Records from a data collection:
──────────
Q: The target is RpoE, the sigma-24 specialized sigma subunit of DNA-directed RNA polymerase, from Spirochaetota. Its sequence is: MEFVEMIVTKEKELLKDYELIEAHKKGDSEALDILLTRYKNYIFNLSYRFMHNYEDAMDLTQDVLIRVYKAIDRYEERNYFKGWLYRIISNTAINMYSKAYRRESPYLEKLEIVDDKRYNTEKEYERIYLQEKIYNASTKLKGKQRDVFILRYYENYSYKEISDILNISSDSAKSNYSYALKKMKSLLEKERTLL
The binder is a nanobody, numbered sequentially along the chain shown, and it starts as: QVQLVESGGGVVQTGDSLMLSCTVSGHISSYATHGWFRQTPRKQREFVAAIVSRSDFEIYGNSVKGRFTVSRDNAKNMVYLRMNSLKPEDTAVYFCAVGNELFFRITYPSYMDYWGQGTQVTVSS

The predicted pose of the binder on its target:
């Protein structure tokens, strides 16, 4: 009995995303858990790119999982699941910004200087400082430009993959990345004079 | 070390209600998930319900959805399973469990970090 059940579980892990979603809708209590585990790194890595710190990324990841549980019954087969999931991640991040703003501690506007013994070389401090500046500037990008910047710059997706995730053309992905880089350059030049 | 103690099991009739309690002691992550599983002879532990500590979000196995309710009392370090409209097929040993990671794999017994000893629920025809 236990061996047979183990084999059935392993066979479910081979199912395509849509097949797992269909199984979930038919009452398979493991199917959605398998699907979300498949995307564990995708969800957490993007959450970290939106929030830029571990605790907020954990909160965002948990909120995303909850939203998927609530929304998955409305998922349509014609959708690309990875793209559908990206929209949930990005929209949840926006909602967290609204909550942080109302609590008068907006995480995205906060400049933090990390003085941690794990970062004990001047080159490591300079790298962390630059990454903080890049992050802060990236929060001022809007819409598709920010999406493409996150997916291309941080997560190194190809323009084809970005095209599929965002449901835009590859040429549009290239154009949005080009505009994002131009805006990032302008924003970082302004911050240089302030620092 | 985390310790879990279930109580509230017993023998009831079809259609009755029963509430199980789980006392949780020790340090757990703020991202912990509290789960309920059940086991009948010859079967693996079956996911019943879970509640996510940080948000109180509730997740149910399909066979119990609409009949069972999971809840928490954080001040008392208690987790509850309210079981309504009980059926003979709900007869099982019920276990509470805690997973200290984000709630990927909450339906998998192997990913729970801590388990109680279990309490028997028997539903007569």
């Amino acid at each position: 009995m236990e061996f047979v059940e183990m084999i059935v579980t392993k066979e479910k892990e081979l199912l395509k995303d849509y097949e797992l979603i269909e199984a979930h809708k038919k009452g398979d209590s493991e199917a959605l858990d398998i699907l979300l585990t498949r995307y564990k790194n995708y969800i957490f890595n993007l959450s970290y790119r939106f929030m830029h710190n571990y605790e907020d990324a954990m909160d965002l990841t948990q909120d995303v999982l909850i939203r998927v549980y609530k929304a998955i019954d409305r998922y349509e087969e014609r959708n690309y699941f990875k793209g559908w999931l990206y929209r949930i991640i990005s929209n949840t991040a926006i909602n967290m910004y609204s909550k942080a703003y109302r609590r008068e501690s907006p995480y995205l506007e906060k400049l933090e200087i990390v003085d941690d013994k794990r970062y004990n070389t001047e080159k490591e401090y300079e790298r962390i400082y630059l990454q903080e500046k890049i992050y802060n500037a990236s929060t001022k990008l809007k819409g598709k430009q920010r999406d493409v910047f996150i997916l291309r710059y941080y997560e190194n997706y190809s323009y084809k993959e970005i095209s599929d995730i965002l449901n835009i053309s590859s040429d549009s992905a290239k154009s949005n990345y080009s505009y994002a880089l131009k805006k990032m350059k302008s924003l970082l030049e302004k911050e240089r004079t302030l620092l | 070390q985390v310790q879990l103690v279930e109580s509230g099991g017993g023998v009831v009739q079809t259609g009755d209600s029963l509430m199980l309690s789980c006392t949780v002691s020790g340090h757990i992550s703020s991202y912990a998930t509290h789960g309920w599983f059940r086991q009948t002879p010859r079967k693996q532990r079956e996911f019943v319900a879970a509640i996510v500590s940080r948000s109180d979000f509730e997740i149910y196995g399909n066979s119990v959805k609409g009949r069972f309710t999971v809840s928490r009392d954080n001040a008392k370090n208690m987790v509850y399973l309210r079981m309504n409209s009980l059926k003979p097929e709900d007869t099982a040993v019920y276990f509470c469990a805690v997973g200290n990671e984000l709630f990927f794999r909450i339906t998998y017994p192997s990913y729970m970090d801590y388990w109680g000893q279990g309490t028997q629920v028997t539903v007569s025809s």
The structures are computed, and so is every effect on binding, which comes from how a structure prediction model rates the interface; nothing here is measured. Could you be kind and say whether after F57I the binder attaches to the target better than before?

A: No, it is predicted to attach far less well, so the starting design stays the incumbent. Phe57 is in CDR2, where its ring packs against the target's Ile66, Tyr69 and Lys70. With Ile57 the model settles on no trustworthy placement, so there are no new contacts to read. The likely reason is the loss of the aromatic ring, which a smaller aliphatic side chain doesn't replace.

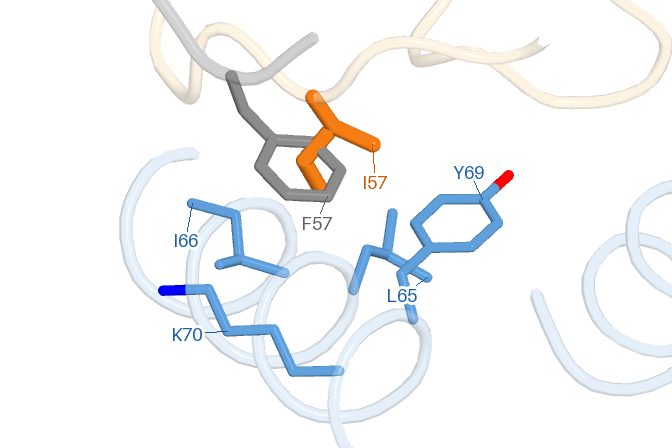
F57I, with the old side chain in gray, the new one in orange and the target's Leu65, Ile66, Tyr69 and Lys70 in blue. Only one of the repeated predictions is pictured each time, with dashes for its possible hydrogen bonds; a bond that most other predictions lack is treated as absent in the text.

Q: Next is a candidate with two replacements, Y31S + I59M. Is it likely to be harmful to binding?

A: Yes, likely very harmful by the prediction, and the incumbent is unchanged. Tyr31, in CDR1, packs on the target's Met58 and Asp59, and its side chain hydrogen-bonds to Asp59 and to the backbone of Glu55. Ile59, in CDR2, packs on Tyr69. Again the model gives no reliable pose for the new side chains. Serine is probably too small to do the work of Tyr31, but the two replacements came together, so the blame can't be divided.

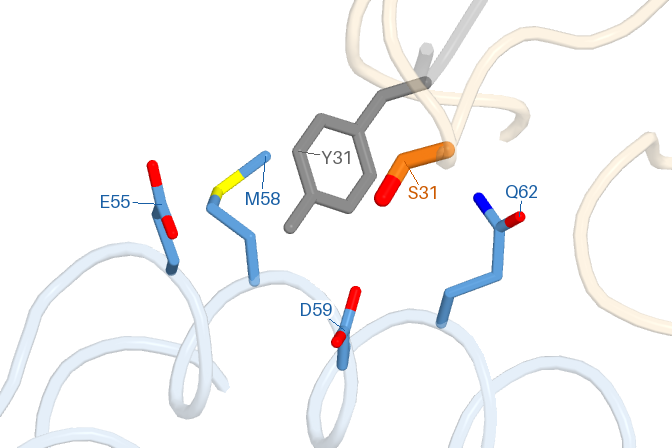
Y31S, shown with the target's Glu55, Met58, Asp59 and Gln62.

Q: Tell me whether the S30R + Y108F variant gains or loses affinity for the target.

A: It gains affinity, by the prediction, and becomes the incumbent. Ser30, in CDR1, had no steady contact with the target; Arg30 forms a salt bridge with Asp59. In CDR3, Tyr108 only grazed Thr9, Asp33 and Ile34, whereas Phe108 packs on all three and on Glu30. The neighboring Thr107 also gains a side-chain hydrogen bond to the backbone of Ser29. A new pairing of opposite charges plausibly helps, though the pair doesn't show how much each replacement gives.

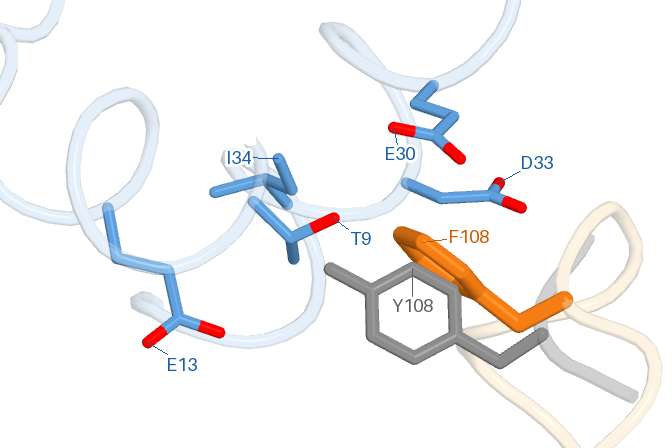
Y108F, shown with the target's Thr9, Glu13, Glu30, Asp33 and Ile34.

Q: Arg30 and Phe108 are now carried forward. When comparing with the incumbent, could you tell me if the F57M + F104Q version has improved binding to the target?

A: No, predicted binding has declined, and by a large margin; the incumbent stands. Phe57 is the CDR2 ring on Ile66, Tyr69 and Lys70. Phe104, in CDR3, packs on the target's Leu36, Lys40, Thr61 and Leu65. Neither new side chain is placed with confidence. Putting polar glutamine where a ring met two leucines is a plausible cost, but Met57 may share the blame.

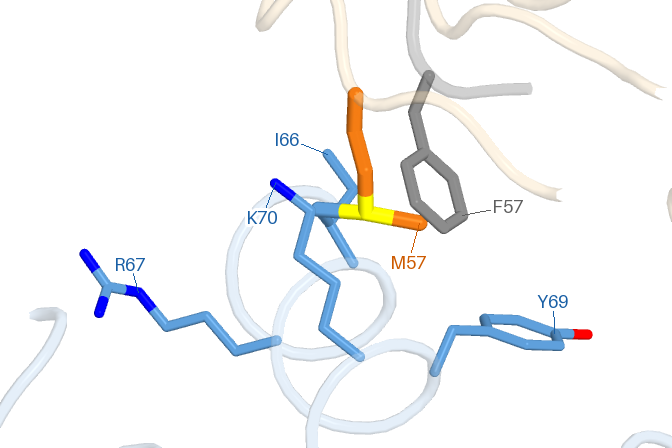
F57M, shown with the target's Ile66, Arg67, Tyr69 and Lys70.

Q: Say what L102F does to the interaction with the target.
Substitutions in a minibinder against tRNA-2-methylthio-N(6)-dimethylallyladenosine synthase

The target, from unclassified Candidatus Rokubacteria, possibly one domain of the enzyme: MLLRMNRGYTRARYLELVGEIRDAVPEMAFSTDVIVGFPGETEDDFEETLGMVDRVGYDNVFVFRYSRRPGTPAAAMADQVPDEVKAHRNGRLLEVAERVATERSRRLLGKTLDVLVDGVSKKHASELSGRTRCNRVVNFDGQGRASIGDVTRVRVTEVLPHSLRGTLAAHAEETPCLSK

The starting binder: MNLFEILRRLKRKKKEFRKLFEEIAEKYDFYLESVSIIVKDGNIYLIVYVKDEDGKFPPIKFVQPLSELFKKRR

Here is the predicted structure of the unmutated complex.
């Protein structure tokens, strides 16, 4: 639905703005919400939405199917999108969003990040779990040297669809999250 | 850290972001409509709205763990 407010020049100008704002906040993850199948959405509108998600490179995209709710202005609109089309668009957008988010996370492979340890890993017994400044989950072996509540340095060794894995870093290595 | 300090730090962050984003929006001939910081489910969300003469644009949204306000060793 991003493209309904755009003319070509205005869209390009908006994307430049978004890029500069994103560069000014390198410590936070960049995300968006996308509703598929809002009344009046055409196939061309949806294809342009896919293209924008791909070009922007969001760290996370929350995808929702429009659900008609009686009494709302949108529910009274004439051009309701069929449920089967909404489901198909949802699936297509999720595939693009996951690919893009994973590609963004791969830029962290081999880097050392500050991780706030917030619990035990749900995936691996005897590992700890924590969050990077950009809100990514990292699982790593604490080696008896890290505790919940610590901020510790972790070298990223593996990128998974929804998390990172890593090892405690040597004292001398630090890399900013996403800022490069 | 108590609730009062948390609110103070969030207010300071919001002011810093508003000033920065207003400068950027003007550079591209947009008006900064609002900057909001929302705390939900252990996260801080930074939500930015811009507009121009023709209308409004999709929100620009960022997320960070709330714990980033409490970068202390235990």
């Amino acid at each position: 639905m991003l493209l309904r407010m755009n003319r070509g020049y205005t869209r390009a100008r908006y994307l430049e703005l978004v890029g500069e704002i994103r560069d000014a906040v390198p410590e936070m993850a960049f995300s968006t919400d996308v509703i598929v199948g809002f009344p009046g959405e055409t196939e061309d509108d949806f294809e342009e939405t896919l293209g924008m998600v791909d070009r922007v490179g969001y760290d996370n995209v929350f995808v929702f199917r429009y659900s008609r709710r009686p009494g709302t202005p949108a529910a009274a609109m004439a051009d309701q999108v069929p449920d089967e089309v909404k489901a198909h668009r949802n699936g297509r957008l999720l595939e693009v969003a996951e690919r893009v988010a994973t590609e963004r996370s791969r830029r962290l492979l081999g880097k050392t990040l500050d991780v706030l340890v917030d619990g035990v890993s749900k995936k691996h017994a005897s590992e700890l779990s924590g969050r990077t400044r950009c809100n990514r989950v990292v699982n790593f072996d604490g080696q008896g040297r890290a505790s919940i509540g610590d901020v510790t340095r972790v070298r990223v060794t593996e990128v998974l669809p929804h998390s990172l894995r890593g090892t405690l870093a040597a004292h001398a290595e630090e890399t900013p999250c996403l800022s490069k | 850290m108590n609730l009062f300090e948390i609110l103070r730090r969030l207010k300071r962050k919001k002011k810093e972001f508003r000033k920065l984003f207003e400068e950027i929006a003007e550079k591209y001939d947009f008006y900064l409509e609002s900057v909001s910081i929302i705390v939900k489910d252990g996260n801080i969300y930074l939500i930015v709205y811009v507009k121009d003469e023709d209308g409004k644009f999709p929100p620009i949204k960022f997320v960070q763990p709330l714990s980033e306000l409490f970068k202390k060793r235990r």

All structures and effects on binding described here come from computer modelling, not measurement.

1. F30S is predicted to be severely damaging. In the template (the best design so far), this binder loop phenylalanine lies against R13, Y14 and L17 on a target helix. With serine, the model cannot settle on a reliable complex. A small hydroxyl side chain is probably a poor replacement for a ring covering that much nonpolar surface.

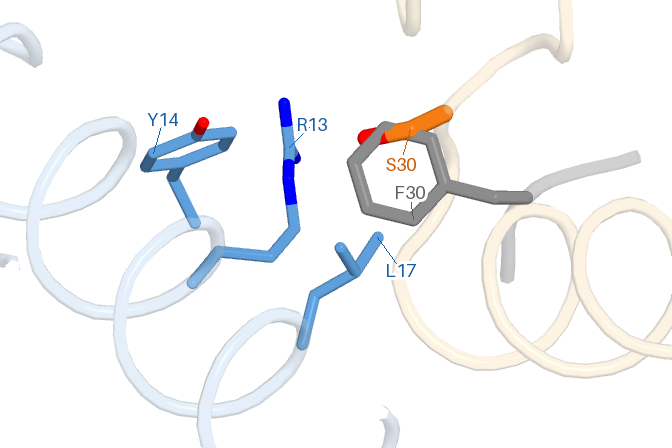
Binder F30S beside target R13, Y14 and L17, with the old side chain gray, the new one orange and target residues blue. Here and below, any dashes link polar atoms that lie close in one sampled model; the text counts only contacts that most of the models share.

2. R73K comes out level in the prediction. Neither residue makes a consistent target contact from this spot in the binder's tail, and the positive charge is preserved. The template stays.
──────────
**Your objective**
Check each line above for the string "whether" and return those that contain it.

**Exercise output**
The structures are computed, and so is every effect on binding, which comes from how a structure prediction model rates the interface; nothing here is measured. Could you be kind and say whether after F57I the binder attaches to the target better than before?
Q: Tell me whether the S30R + Y108F variant gains or loses affinity for the target.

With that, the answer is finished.